Here are a few ways service teams are currently using this technology to enhance their customer experience.
Growing enterprises like Apple and Amazon constantly evolve according to customer needs and don't shy away from investing in superior service technology. Walmart, for example, employs an AI-driven chatbot that assists with order tracking, product recommendations, and frequently asked questions. When it was rolled out in Chile, it increased the region’s CSAT by about 38%.
70% of consumers already prefer chatbots for accurate and fast response times and use them for service-related inquiries. As conversational AI continues to improve, chatbots are going to be better at responding to all types of inquiries – not just point-and-click solutions. They’ll be able to manage a frustrated customer, walk someone through a confusing process, or make expert recommendations based on previous interactions with an existing client. It won’t replace a human agent, but it will make your automated systems much more effective.
Personalizing Support Interactions
91% of customers prefer to shop with brands that provide relevant offers and recommendations tailored to their needs. Since cognitive AI systems recall past conversations, learn from customer interactions, and utilize cognitive machinery to process information, they can make personalized recommendations and offer completely unique responses.
Cognitive solutions proactively address customer needs by understanding the context of a conversation, reducing the need for lengthy explanations and back-and-forth interactions. Unlike generative LLMs like ChatGPT, cognitive AI understands human language and communication, creating thoughtful responses rather than patching together available information.
Maximizing Operational Efficiency
IBM's research indicates that businesses can save up to 30% on customer support costs by implementing cognitive AI-powered chatbots. The following features offered by conversational AI allow businesses to reduce associated overhead costs, optimize human resources, and boost revenue and profitability.
- Call Handling: AI systems reduce average call handling times (AHT) by directing calls to the most suitable agent. This improves first-call resolution (FCR) rates, creating better experiences and fewer support tickets.
- Agent Assistance: Conversational AI chatbots offer real-time information and guidance, reducing the number of interactions between customers and human agents. This not only streamlines the support process but frees up time for agents to solve complex or sensitive issues.
- Continuous Learning: By learning from every interaction and adapting to customer needs, conversational AI chatbots constantly enhance their performance over time.
Identifying Revenue Opportunities
For example, unlike standard chatbots that use workflow logic to respond to customers, conversational AI is designed to have dynamic conversations. These interactions are logged automatically for managers to review, giving business leaders detailed descriptions of every customer experience.

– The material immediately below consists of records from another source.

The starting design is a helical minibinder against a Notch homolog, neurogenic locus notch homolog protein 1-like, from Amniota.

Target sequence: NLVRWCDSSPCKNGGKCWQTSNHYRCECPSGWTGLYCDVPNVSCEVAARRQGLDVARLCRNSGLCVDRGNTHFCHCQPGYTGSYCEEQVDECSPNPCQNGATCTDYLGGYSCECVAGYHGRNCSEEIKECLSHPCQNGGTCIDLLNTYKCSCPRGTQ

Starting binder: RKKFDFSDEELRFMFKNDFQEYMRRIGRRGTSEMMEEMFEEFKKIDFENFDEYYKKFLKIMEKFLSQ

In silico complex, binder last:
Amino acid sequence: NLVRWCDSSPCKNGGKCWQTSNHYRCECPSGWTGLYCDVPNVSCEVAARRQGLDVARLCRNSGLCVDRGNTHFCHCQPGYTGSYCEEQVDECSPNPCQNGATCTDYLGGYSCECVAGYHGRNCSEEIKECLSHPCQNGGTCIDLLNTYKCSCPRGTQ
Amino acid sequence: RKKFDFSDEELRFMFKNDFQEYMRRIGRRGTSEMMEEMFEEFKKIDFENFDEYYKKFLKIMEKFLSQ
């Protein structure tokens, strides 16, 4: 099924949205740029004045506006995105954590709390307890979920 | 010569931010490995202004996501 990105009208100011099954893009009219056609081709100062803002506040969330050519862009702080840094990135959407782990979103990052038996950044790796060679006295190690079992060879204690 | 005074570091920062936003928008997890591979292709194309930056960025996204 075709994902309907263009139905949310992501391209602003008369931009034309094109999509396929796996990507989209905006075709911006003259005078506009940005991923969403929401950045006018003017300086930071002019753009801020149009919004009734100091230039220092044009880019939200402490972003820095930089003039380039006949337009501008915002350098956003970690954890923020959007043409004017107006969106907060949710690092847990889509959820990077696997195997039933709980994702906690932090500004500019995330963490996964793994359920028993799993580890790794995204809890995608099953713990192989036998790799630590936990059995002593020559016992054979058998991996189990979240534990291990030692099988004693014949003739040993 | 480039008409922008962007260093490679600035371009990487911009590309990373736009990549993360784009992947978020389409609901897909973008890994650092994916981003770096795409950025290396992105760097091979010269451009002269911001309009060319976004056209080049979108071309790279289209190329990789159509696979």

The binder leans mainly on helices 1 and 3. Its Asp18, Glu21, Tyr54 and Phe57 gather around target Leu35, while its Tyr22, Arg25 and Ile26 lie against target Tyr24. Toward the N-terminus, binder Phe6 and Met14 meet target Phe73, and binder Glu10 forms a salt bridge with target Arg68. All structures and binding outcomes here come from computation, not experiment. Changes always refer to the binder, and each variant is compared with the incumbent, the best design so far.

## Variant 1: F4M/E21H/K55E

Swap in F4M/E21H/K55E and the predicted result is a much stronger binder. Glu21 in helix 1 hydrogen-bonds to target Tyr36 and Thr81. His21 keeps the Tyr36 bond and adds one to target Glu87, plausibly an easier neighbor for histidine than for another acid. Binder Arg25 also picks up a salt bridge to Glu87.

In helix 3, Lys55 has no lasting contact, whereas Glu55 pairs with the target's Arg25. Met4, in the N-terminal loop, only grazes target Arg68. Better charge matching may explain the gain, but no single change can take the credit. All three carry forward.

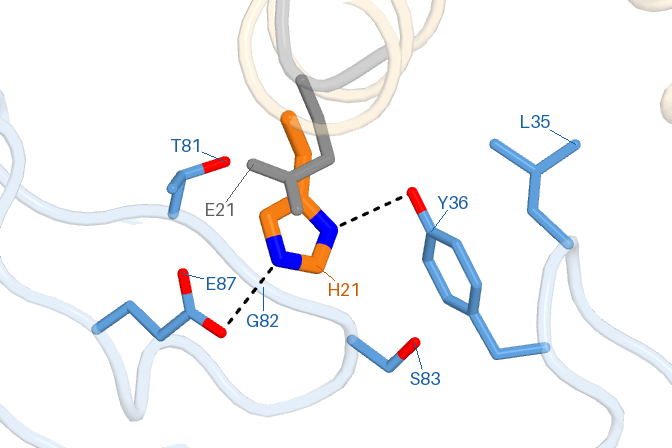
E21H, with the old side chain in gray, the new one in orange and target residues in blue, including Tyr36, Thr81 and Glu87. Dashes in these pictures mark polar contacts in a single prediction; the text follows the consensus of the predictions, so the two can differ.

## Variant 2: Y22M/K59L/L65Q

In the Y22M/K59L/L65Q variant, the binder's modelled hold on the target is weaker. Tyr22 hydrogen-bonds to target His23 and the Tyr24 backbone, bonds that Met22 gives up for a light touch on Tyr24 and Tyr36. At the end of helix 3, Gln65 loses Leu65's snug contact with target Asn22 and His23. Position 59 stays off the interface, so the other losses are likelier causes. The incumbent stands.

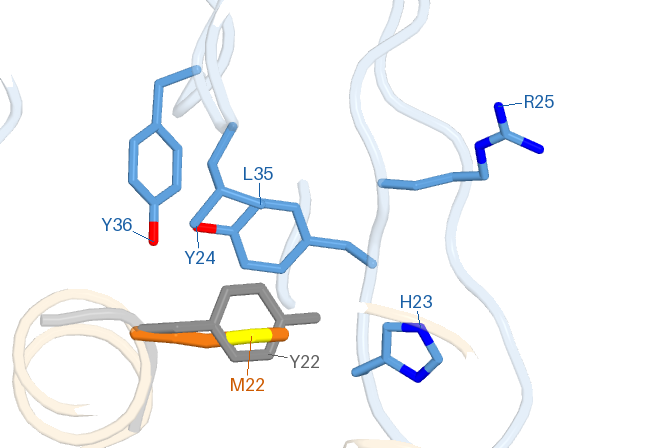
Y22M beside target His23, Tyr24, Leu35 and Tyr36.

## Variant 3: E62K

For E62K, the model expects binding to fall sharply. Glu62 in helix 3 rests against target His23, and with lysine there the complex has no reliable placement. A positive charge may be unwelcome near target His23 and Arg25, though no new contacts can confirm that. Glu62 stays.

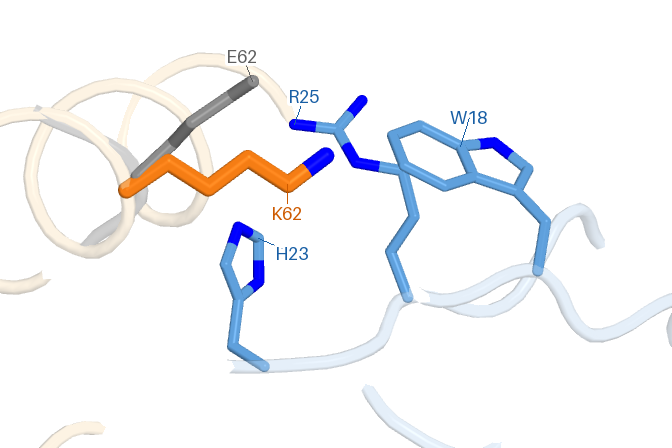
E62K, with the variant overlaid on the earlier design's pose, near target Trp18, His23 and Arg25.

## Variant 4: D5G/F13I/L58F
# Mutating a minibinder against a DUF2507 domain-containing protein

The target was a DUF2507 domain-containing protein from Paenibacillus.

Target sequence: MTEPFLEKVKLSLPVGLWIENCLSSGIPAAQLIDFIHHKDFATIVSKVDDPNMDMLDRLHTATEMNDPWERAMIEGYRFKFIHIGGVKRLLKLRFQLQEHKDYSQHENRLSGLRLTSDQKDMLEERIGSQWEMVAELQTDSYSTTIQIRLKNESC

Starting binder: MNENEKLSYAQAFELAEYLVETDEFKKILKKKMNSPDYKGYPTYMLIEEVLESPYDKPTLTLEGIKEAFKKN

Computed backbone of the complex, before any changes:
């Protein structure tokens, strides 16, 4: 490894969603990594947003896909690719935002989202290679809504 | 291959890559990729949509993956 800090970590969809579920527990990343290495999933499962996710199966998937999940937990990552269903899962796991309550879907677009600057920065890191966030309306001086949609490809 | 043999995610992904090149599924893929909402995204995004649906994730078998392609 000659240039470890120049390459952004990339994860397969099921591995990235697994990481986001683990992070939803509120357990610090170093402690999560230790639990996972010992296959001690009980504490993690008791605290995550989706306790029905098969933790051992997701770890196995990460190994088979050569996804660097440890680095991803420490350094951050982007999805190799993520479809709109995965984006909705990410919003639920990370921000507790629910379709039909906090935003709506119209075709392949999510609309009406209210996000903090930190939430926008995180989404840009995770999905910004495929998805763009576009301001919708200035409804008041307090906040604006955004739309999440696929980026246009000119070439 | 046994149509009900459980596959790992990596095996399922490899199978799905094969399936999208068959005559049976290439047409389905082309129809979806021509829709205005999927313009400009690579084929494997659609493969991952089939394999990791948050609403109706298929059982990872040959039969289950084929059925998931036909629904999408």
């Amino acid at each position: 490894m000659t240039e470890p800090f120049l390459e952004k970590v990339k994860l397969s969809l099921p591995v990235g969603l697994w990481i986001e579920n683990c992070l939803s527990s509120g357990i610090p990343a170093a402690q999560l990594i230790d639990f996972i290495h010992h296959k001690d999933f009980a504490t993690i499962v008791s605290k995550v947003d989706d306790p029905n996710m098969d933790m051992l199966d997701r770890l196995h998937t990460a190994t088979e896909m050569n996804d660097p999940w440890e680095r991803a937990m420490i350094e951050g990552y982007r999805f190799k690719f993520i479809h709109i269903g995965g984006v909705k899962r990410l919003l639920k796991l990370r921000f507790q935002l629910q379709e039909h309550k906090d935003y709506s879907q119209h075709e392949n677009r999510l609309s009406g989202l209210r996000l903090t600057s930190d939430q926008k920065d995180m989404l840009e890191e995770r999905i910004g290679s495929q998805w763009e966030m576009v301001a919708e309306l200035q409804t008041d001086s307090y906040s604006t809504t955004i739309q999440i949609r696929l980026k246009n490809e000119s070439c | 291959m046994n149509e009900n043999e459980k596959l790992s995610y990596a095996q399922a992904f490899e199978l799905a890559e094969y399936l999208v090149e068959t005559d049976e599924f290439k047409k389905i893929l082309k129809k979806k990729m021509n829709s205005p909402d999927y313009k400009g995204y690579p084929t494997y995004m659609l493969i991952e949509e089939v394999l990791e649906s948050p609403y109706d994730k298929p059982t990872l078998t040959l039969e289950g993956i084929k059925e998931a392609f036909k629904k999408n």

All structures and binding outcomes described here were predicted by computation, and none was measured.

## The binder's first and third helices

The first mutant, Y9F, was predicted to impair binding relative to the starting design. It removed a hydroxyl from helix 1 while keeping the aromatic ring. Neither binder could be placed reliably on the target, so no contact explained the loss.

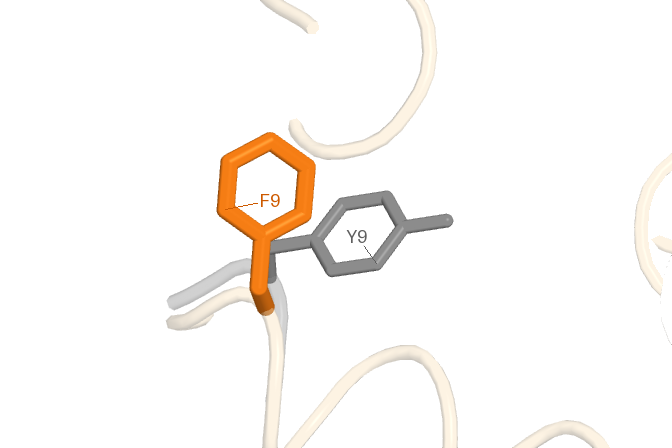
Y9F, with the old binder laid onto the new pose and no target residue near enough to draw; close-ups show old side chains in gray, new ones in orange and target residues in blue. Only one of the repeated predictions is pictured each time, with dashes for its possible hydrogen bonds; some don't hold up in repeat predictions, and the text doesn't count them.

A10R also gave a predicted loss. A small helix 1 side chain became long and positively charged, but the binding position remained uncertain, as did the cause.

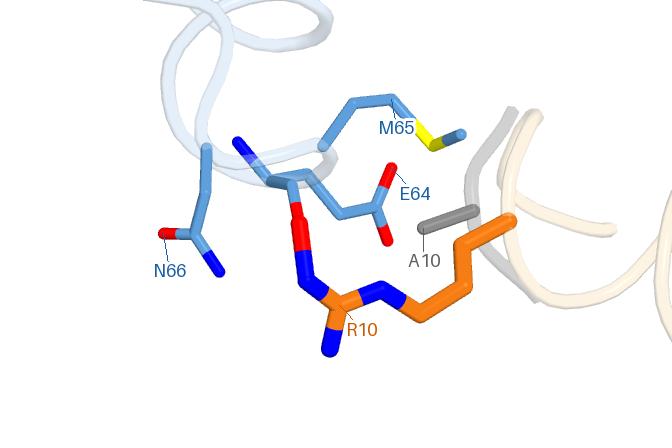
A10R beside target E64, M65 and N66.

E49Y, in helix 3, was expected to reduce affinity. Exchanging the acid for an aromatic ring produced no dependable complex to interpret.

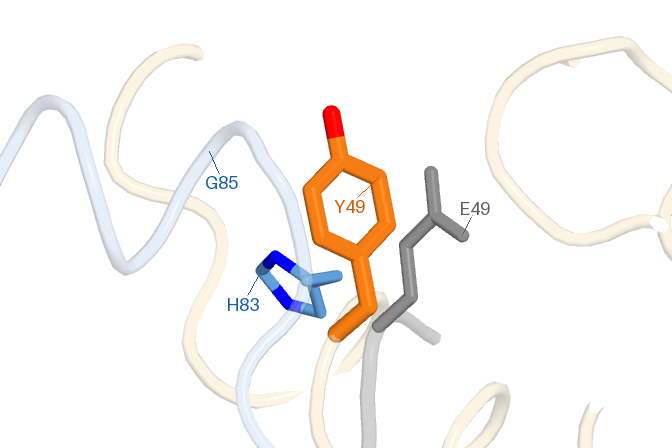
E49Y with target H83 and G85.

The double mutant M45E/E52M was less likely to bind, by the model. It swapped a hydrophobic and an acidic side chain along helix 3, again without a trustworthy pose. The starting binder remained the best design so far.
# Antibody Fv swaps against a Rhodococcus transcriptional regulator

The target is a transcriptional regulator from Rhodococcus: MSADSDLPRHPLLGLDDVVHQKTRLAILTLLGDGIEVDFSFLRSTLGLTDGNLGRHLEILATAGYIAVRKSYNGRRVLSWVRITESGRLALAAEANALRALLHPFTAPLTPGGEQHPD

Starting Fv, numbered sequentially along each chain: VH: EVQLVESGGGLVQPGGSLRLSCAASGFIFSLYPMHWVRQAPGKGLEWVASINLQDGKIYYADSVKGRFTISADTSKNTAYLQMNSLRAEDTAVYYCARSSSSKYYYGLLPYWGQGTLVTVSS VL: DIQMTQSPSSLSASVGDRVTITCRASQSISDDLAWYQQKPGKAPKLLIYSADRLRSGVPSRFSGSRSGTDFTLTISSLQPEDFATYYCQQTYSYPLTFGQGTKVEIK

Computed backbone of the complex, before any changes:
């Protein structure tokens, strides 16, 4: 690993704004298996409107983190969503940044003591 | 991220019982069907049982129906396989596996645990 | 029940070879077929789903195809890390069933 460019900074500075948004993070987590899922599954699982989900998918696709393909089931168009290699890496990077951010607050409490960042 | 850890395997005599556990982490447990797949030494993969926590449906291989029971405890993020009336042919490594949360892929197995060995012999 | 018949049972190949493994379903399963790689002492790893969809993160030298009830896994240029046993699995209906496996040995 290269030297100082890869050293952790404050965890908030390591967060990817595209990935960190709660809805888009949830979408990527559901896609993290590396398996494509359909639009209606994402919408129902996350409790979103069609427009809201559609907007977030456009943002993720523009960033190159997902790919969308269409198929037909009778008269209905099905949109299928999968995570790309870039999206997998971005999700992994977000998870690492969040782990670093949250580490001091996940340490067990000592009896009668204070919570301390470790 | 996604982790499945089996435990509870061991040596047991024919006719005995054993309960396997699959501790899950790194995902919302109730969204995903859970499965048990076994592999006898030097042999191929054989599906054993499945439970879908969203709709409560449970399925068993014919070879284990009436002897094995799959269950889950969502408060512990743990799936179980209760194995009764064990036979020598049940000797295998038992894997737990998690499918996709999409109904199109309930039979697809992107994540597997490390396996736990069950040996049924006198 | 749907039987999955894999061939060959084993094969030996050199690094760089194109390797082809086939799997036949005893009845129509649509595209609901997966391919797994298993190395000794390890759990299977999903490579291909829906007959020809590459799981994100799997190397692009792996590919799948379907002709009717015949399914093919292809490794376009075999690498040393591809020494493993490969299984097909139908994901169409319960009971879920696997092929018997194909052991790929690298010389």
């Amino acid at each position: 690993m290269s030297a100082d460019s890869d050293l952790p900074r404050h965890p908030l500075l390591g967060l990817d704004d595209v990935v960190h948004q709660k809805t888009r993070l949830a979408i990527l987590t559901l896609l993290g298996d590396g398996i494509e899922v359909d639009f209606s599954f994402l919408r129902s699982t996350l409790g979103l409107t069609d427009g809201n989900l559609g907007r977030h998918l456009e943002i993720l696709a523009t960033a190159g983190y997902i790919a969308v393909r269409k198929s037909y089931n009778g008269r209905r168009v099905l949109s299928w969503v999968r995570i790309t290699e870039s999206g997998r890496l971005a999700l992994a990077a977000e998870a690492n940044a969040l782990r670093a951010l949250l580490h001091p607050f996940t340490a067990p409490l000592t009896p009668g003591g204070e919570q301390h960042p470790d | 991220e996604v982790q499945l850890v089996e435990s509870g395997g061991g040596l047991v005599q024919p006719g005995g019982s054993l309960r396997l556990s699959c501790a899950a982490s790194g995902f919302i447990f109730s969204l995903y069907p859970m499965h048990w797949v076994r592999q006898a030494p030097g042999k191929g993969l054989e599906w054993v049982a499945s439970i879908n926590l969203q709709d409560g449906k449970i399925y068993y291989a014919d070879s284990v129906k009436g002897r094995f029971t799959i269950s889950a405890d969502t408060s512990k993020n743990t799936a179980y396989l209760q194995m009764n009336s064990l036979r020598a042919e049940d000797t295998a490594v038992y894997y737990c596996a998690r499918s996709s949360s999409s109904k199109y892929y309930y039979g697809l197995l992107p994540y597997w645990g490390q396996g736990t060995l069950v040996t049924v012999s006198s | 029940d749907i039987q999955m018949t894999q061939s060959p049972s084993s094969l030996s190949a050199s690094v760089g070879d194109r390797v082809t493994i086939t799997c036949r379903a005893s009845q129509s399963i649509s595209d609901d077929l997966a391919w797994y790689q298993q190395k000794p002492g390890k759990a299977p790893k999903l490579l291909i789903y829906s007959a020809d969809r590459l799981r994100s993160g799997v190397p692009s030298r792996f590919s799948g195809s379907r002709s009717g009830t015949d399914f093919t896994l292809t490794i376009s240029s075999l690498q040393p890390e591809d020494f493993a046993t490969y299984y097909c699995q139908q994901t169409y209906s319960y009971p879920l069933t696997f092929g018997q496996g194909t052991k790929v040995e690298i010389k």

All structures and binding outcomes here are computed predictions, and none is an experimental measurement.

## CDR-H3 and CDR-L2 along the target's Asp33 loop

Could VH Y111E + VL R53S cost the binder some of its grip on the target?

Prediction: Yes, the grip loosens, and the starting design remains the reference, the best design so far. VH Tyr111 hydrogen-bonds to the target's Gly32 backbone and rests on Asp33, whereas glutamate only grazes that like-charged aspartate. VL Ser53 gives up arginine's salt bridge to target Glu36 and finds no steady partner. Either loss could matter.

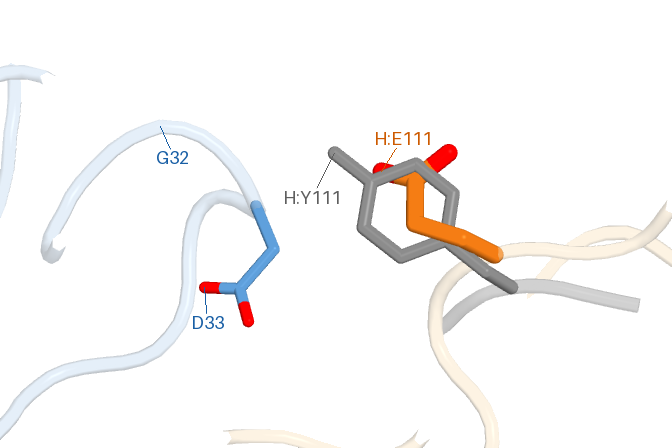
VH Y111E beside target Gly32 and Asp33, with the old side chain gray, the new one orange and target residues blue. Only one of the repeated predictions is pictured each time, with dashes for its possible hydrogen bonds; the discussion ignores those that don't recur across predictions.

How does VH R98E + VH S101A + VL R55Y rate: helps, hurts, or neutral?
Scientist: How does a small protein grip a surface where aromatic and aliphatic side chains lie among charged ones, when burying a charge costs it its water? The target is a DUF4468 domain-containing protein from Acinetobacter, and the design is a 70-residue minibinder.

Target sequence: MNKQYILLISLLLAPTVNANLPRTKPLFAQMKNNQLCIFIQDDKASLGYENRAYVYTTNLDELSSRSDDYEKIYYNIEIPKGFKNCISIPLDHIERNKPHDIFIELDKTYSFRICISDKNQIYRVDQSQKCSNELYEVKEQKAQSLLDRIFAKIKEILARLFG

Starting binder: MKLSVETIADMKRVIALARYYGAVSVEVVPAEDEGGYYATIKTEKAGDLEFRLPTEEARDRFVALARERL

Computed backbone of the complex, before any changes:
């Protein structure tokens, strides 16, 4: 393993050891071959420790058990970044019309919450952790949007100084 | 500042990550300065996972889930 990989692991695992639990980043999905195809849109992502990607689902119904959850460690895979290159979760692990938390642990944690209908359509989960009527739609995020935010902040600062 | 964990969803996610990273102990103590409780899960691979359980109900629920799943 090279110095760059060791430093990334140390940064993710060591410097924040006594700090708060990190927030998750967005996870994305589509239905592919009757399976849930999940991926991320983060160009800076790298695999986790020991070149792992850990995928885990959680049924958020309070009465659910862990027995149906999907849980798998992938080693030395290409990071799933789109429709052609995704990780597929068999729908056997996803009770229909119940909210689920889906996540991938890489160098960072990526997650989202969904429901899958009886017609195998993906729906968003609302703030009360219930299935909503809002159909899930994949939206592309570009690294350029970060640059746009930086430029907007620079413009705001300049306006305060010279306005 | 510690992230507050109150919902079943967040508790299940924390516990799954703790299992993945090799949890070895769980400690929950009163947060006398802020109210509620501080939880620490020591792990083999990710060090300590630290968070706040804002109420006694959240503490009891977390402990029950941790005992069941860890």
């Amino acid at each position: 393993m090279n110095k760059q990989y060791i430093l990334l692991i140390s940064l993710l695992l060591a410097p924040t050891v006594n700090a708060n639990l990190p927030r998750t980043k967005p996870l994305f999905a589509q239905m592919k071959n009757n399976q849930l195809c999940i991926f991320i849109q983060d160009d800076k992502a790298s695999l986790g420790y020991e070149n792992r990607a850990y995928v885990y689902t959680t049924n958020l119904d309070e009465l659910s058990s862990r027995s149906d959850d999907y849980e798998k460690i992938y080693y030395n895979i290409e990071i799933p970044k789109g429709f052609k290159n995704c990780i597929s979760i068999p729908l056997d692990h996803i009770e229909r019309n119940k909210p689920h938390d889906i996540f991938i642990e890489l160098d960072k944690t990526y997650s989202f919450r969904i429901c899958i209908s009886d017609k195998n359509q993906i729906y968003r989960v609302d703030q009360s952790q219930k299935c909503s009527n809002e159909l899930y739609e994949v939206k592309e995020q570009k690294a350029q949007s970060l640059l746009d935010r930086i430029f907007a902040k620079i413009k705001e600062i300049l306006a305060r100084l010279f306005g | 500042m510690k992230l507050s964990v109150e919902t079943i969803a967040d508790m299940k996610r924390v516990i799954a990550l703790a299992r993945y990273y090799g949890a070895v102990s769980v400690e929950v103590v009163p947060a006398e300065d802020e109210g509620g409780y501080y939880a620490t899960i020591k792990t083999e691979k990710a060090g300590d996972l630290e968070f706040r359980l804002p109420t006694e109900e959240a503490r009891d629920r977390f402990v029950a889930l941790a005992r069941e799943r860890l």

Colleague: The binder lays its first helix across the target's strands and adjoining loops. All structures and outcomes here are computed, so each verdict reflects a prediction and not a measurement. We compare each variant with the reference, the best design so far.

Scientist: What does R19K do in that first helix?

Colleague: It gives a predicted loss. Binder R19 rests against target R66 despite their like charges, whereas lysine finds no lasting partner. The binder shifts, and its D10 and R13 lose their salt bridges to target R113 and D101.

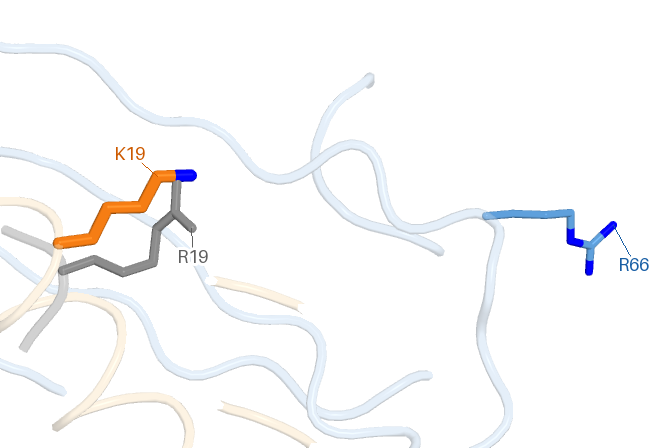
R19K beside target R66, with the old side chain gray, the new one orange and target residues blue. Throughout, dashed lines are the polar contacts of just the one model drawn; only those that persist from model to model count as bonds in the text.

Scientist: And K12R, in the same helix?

This is not only useful for retaining high-value customers, but it also presents the opportunity to sell to existing customers. Say a customer hits a roadblock with their current subscription and could really use a premium product featured at a higher tier. A frontline support agent might not recognize this opportunity or relay it to your sales team. However, an AI system would quickly identify the customer’s needs and alert your sales team of a potential upsell opportunity.
Getting Started With Cognitive Conversational AI
As we progress towards a future where technology and personalization become increasingly intertwined, cognitive conversational AI will play a pivotal role in shaping customer interactions. Getting started with AI might seem intimidating, but teams that are adopting it now are already seeing positive returns on their investment. Over time, early adopters will be better suited to adapt their support strategies as AI technology evolves, making them more dynamic and better positioned to lead their industry in customer service trends.